What is needed:
Find and copy the lines in the records beneath this task that contain the word "covers".

Input data:
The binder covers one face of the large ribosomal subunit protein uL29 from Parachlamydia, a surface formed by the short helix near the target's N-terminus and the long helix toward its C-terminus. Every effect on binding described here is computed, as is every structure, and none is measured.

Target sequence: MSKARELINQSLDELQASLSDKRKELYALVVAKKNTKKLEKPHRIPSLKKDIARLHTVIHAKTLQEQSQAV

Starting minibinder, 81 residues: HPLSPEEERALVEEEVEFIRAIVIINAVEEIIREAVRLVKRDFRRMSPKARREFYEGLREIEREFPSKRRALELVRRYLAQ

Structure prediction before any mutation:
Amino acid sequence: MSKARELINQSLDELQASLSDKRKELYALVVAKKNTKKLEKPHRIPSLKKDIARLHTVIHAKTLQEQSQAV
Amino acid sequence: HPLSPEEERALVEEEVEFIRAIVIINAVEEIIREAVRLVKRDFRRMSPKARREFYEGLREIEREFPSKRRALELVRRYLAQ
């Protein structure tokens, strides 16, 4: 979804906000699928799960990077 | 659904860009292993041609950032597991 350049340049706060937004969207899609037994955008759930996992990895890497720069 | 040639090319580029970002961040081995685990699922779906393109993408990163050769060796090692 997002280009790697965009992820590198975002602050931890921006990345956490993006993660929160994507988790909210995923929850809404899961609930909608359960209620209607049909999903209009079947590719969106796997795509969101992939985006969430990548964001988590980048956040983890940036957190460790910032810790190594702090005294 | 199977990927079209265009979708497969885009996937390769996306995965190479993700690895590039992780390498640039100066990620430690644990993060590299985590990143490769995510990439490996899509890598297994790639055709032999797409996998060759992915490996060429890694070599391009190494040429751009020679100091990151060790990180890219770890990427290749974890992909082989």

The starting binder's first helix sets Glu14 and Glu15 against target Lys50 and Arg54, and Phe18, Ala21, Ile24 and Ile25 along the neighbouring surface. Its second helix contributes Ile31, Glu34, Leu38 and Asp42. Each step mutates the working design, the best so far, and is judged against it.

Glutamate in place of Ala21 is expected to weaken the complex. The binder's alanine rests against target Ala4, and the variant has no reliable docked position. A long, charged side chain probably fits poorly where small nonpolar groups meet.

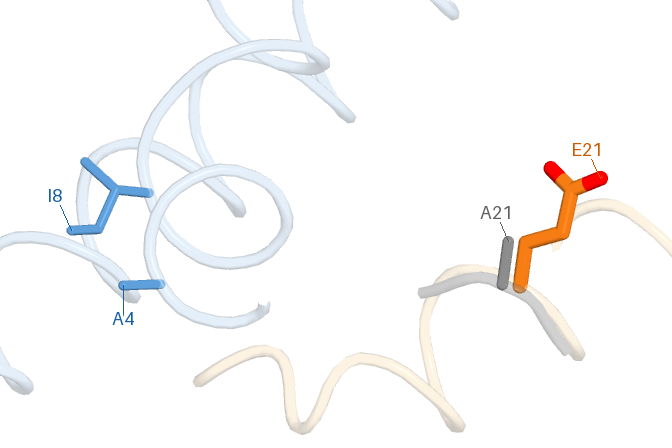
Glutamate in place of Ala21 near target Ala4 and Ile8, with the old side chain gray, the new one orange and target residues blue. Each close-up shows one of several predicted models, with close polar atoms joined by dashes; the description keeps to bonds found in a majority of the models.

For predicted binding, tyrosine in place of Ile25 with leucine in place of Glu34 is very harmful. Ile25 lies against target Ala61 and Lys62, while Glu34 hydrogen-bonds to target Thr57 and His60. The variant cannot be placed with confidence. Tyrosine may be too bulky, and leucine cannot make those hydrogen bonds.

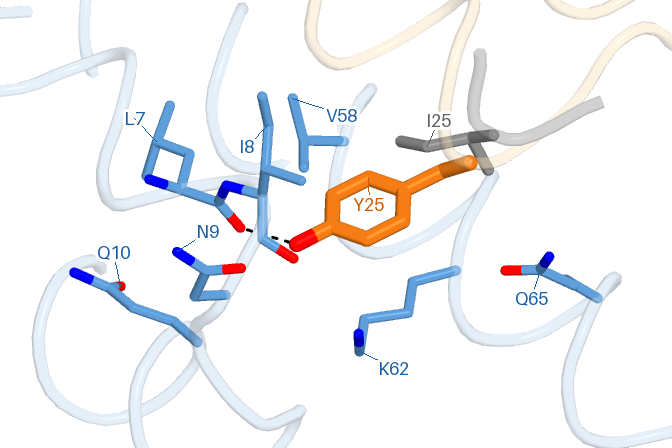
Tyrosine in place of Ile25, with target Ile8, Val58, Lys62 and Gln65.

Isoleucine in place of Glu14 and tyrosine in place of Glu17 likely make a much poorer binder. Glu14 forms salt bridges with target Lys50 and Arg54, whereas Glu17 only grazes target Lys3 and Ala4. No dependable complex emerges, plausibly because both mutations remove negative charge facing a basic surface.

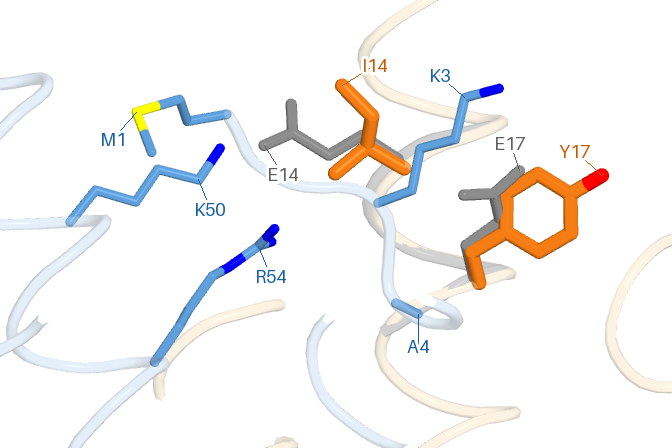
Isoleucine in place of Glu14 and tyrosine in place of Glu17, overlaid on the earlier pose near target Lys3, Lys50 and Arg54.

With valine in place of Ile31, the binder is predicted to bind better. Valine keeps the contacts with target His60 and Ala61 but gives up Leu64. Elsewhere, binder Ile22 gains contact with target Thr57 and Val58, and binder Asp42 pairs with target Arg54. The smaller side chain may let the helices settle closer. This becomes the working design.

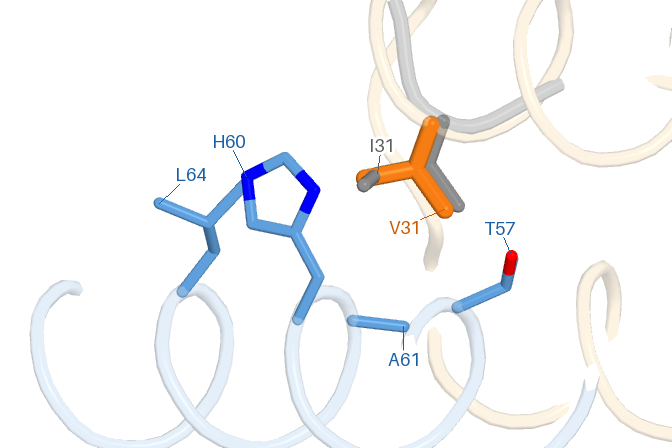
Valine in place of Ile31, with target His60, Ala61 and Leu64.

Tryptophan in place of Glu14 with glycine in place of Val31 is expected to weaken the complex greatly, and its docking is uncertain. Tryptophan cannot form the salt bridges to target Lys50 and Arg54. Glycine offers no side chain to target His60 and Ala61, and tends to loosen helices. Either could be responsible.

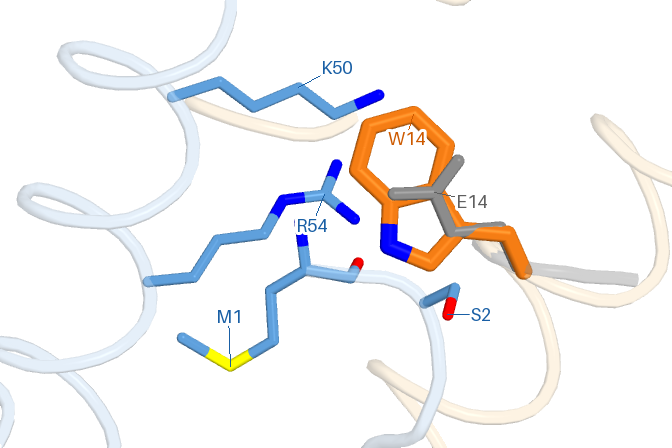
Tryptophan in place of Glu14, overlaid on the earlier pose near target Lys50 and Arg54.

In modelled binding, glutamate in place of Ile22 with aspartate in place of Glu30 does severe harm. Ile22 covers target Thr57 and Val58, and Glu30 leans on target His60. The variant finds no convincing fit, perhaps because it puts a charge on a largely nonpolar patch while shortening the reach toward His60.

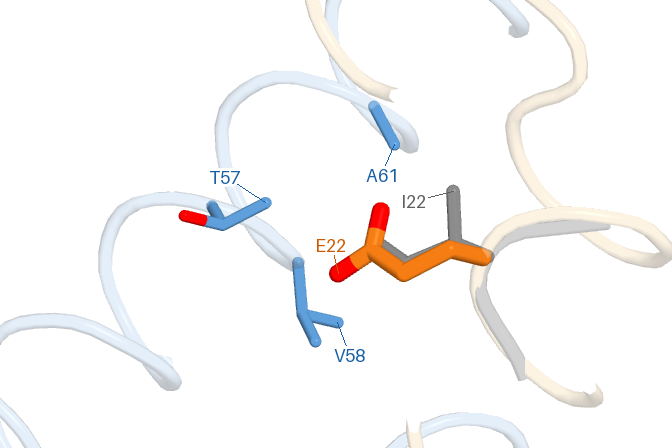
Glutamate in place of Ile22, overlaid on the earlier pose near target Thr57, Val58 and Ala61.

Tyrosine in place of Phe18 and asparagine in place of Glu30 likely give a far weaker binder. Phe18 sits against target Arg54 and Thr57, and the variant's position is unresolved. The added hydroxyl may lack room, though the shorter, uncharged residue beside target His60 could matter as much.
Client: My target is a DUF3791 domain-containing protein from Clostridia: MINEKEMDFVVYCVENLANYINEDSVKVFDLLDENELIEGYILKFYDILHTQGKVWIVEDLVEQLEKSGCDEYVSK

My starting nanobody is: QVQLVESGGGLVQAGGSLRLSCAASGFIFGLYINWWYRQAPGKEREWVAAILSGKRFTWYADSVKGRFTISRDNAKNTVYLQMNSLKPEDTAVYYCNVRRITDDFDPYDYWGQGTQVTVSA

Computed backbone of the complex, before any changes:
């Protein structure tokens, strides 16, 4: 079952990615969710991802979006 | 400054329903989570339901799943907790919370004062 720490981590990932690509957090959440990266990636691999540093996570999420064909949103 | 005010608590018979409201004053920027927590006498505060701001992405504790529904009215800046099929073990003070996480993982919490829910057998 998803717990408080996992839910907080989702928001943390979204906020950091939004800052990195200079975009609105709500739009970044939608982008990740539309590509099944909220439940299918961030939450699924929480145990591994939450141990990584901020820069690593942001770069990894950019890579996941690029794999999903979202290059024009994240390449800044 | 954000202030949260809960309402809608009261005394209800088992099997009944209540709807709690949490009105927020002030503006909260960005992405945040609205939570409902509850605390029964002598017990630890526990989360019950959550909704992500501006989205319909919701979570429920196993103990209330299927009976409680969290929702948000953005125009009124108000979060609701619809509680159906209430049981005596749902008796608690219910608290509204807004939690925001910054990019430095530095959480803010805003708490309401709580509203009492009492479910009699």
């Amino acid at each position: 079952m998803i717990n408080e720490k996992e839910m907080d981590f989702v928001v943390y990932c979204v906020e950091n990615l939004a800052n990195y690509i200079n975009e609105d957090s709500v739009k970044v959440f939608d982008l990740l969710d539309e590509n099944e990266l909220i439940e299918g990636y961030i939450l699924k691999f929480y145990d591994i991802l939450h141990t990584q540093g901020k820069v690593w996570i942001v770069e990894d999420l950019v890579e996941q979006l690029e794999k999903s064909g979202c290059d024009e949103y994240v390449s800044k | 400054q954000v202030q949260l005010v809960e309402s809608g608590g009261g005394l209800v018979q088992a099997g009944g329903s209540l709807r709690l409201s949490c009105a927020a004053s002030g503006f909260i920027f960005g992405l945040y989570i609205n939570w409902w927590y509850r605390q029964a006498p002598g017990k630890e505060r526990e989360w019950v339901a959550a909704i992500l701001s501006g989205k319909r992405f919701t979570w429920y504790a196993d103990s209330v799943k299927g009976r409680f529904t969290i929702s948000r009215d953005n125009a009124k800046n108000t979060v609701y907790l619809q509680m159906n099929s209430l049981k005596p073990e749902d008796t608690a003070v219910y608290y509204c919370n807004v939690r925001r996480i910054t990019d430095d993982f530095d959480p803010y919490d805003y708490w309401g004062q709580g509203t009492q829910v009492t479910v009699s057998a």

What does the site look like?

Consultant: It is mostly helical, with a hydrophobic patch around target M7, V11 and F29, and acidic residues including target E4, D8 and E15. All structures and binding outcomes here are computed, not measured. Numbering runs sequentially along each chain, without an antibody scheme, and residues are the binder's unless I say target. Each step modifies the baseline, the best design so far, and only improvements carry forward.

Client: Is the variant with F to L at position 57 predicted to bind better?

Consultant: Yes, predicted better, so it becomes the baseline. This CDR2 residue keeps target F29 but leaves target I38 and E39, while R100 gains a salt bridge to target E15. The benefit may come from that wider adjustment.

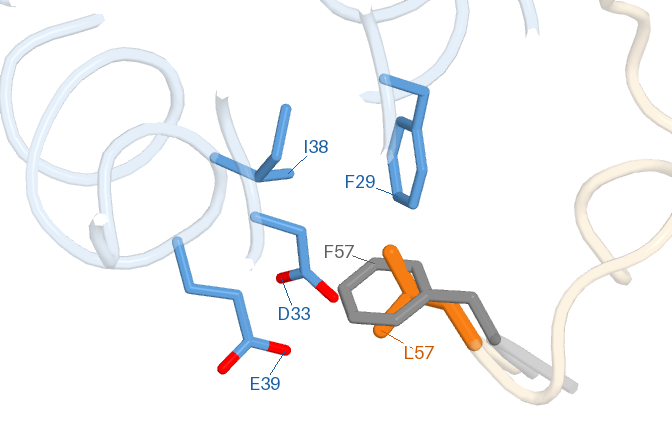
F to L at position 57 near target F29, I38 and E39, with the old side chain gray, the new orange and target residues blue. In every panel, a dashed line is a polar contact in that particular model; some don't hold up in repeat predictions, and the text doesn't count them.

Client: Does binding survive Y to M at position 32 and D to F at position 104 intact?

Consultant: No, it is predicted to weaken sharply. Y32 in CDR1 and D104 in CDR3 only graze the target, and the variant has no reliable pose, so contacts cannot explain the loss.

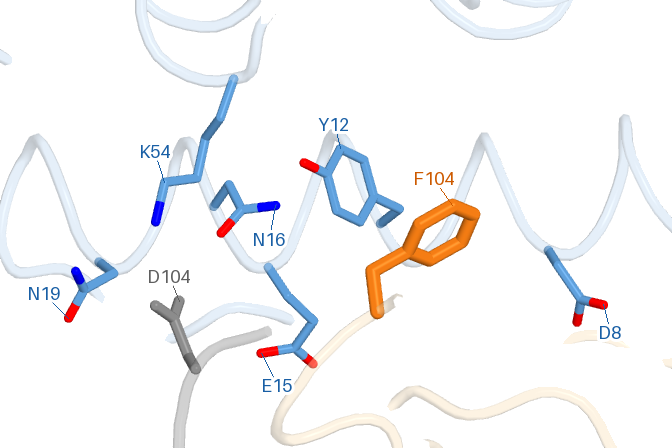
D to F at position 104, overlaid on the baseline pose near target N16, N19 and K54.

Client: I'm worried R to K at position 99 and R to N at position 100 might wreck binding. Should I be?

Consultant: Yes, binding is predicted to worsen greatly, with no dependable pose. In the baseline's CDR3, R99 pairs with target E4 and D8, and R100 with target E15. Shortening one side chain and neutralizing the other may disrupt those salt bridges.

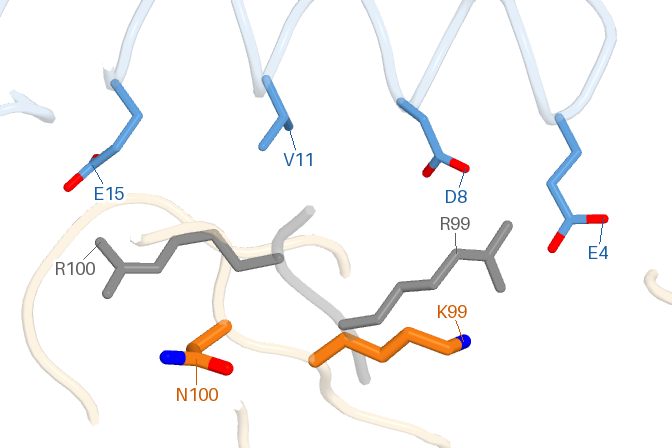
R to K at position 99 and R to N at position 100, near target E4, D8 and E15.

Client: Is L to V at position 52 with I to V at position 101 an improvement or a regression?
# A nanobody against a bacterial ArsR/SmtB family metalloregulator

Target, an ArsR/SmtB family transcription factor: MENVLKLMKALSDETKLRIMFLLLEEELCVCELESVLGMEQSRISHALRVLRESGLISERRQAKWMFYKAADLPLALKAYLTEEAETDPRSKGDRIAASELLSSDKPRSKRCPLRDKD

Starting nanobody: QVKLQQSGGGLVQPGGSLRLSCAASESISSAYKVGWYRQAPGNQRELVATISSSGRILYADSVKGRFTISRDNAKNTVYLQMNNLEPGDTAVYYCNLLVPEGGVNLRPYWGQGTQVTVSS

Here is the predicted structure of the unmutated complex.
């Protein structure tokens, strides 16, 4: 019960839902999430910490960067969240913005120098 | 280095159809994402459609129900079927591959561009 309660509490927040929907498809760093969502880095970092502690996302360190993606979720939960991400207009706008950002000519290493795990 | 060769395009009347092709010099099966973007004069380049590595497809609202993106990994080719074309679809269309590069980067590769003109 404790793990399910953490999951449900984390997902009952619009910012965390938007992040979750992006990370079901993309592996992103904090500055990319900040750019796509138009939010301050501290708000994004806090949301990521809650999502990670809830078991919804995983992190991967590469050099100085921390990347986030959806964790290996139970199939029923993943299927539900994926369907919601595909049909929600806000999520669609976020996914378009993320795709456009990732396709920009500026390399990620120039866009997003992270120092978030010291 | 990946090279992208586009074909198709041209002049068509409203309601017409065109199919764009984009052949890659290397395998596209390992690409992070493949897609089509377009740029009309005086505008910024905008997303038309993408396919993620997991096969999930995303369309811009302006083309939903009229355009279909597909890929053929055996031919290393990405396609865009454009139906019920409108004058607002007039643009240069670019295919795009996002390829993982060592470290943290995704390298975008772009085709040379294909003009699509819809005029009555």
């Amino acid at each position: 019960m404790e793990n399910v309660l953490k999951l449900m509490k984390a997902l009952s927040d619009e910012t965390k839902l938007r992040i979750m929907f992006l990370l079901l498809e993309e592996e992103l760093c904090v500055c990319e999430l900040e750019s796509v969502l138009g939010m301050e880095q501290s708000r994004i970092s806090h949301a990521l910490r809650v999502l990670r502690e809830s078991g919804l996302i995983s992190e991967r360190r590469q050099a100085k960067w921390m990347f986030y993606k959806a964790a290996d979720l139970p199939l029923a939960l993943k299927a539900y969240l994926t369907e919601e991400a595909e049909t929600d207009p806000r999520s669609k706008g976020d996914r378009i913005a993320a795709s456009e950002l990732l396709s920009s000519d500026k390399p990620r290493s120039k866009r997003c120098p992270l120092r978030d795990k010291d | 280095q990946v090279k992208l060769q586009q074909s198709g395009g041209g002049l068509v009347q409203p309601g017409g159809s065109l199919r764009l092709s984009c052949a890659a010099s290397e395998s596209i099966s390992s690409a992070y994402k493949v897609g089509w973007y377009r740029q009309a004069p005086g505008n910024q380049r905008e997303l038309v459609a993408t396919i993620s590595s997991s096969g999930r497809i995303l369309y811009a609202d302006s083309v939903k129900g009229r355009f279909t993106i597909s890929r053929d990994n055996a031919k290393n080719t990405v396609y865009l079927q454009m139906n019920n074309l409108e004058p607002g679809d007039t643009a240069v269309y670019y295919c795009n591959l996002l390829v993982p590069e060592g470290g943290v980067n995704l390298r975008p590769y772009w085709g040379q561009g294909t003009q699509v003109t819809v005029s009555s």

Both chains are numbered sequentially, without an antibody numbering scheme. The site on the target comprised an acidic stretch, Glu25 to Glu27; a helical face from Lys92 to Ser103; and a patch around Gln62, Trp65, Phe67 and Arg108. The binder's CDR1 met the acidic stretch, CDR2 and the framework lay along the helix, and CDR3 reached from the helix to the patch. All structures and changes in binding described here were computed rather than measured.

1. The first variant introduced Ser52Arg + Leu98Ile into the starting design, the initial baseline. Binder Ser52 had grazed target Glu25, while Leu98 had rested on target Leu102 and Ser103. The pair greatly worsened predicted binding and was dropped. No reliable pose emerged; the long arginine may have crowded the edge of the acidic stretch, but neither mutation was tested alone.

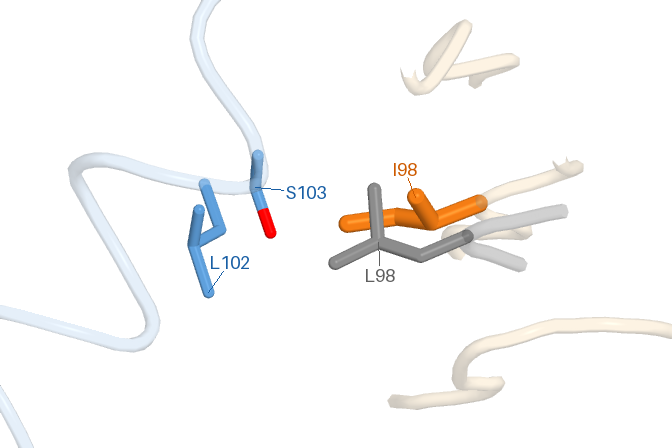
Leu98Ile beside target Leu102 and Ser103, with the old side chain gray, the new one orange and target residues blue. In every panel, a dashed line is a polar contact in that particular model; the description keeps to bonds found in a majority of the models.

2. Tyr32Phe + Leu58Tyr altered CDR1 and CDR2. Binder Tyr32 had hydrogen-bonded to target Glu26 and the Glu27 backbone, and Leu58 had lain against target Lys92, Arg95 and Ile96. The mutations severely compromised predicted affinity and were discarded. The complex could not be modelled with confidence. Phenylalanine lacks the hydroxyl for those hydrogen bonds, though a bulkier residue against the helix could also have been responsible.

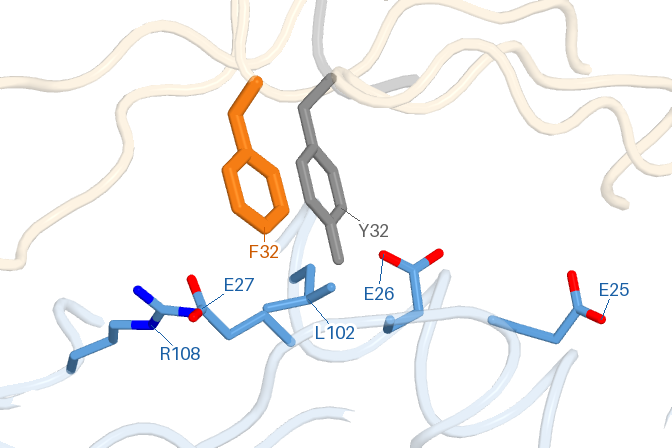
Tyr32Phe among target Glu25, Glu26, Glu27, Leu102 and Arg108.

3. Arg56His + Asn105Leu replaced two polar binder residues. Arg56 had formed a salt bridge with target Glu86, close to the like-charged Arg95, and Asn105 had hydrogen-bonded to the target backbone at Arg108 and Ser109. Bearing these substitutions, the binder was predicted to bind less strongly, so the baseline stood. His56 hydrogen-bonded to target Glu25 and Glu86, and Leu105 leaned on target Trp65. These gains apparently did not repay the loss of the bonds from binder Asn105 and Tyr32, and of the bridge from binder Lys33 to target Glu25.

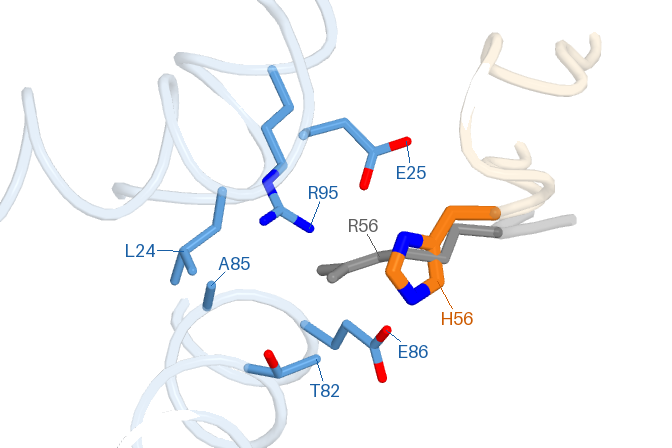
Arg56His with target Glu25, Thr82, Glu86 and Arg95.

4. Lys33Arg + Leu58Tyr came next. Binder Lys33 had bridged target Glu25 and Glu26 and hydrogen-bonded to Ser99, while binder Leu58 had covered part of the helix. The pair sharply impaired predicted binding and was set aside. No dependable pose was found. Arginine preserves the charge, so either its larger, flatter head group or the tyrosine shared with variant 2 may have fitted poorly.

Answer box:
The binder covers one face of the large ribosomal subunit protein uL29 from Parachlamydia, a surface formed by the short helix near the target's N-terminus and the long helix toward its C-terminus. Every effect on binding described here is computed, as is every structure, and none is measured.
In modelled binding, glutamate in place of Ile22 with aspartate in place of Glu30 does severe harm. Ile22 covers target Thr57 and Val58, and Glu30 leans on target His60. The variant finds no convincing fit, perhaps because it puts a charge on a largely nonpolar patch while shortening the reach toward His60.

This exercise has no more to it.